TASK ITEM:
Will you output the entries below exactly, skipping every image they contain?

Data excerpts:

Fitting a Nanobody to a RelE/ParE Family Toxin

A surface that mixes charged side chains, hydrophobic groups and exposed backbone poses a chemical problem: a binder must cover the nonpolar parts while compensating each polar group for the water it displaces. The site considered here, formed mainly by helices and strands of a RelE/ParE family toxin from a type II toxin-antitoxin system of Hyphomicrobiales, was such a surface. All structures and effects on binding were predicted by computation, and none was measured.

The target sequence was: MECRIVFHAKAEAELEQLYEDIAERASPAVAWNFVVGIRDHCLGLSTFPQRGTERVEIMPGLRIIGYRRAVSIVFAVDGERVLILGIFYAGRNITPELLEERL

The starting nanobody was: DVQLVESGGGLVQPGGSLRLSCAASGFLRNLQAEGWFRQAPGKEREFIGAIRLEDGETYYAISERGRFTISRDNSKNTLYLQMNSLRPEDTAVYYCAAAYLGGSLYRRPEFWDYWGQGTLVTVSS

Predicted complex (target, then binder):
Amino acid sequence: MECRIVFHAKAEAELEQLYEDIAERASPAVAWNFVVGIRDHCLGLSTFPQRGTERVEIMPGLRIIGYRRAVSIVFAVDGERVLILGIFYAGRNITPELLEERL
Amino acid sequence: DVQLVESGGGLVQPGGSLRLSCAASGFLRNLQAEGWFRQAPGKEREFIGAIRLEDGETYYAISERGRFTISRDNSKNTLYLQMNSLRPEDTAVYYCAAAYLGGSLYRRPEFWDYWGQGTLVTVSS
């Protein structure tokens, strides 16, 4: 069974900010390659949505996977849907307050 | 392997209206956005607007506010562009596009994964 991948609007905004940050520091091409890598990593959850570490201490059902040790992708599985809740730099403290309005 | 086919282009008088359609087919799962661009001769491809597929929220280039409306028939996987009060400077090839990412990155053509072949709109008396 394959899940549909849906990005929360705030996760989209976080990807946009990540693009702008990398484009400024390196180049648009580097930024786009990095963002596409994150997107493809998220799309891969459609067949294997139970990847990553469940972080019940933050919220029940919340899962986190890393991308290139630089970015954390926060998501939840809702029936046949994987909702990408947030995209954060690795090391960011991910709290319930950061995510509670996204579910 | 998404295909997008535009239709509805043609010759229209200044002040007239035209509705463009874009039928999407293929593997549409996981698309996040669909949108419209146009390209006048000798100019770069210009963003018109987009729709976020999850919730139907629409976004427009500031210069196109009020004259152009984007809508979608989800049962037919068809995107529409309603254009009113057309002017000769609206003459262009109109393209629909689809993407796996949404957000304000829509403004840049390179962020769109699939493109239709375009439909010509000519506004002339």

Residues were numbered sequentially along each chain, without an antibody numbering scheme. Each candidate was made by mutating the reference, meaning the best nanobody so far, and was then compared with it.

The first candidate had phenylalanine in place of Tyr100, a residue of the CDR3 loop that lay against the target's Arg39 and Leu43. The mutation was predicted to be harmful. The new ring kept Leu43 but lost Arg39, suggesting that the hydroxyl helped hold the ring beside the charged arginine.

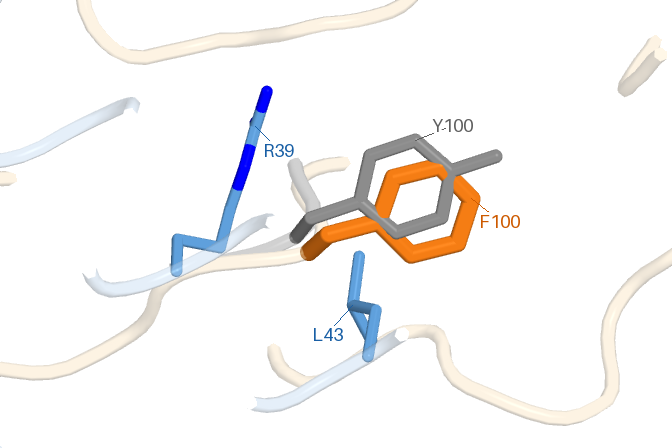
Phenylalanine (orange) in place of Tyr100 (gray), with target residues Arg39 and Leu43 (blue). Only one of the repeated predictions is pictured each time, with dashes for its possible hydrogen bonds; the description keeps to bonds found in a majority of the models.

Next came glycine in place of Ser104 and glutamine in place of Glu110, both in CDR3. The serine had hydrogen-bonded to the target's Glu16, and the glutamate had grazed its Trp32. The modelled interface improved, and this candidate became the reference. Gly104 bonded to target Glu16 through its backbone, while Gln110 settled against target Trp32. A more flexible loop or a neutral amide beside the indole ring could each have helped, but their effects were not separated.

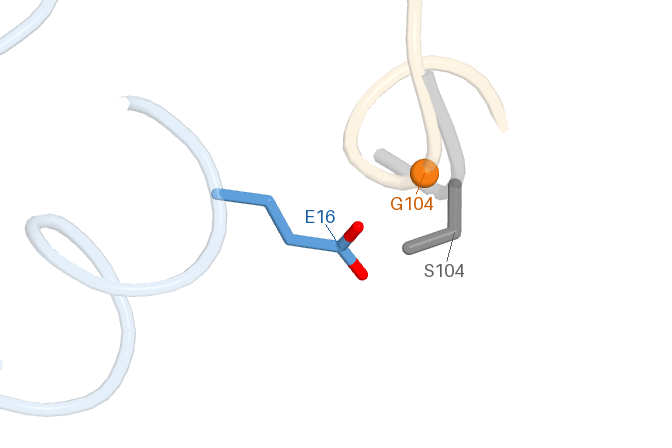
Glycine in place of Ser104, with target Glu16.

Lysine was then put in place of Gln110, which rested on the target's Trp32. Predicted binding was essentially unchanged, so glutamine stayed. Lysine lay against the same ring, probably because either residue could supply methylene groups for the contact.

FINISHED TASK:
Fitting a Nanobody to a RelE/ParE Family Toxin

A surface that mixes charged side chains, hydrophobic groups and exposed backbone poses a chemical problem: a binder must cover the nonpolar parts while compensating each polar group for the water it displaces. The site considered here, formed mainly by helices and strands of a RelE/ParE family toxin from a type II toxin-antitoxin system of Hyphomicrobiales, was such a surface. All structures and effects on binding were predicted by computation, and none was measured.

The target sequence was: MECRIVFHAKAEAELEQLYEDIAERASPAVAWNFVVGIRDHCLGLSTFPQRGTERVEIMPGLRIIGYRRAVSIVFAVDGERVLILGIFYAGRNITPELLEERL

The starting nanobody was: DVQLVESGGGLVQPGGSLRLSCAASGFLRNLQAEGWFRQAPGKEREFIGAIRLEDGETYYAISERGRFTISRDNSKNTLYLQMNSLRPEDTAVYYCAAAYLGGSLYRRPEFWDYWGQGTLVTVSS

Predicted complex (target, then binder):
Amino acid sequence: MECRIVFHAKAEAELEQLYEDIAERASPAVAWNFVVGIRDHCLGLSTFPQRGTERVEIMPGLRIIGYRRAVSIVFAVDGERVLILGIFYAGRNITPELLEERL
Amino acid sequence: DVQLVESGGGLVQPGGSLRLSCAASGFLRNLQAEGWFRQAPGKEREFIGAIRLEDGETYYAISERGRFTISRDNSKNTLYLQMNSLRPEDTAVYYCAAAYLGGSLYRRPEFWDYWGQGTLVTVSS
């Protein structure tokens, strides 16, 4: 069974900010390659949505996977849907307050 | 392997209206956005607007506010562009596009994964 991948609007905004940050520091091409890598990593959850570490201490059902040790992708599985809740730099403290309005 | 086919282009008088359609087919799962661009001769491809597929929220280039409306028939996987009060400077090839990412990155053509072949709109008396 394959899940549909849906990005929360705030996760989209976080990807946009990540693009702008990398484009400024390196180049648009580097930024786009990095963002596409994150997107493809998220799309891969459609067949294997139970990847990553469940972080019940933050919220029940919340899962986190890393991308290139630089970015954390926060998501939840809702029936046949994987909702990408947030995209954060690795090391960011991910709290319930950061995510509670996204579910 | 998404295909997008535009239709509805043609010759229209200044002040007239035209509705463009874009039928999407293929593997549409996981698309996040669909949108419209146009390209006048000798100019770069210009963003018109987009729709976020999850919730139907629409976004427009500031210069196109009020004259152009984007809508979608989800049962037919068809995107529409309603254009009113057309002017000769609206003459262009109109393209629909689809993407796996949404957000304000829509403004840049390179962020769109699939493109239709375009439909010509000519506004002339």

Residues were numbered sequentially along each chain, without an antibody numbering scheme. Each candidate was made by mutating the reference, meaning the best nanobody so far, and was then compared with it.

The first candidate had phenylalanine in place of Tyr100, a residue of the CDR3 loop that lay against the target's Arg39 and Leu43. The mutation was predicted to be harmful. The new ring kept Leu43 but lost Arg39, suggesting that the hydroxyl helped hold the ring beside the charged arginine.

Phenylalanine (orange) in place of Tyr100 (gray), with target residues Arg39 and Leu43 (blue). Only one of the repeated predictions is pictured each time, with dashes for its possible hydrogen bonds; the description keeps to bonds found in a majority of the models.

Next came glycine in place of Ser104 and glutamine in place of Glu110, both in CDR3. The serine had hydrogen-bonded to the target's Glu16, and the glutamate had grazed its Trp32. The modelled interface improved, and this candidate became the reference. Gly104 bonded to target Glu16 through its backbone, while Gln110 settled against target Trp32. A more flexible loop or a neutral amide beside the indole ring could each have helped, but their effects were not separated.

Glycine in place of Ser104, with target Glu16.

Lysine was then put in place of Gln110, which rested on the target's Trp32. Predicted binding was essentially unchanged, so glutamine stayed. Lysine lay against the same ring, probably because either residue could supply methylene groups for the contact.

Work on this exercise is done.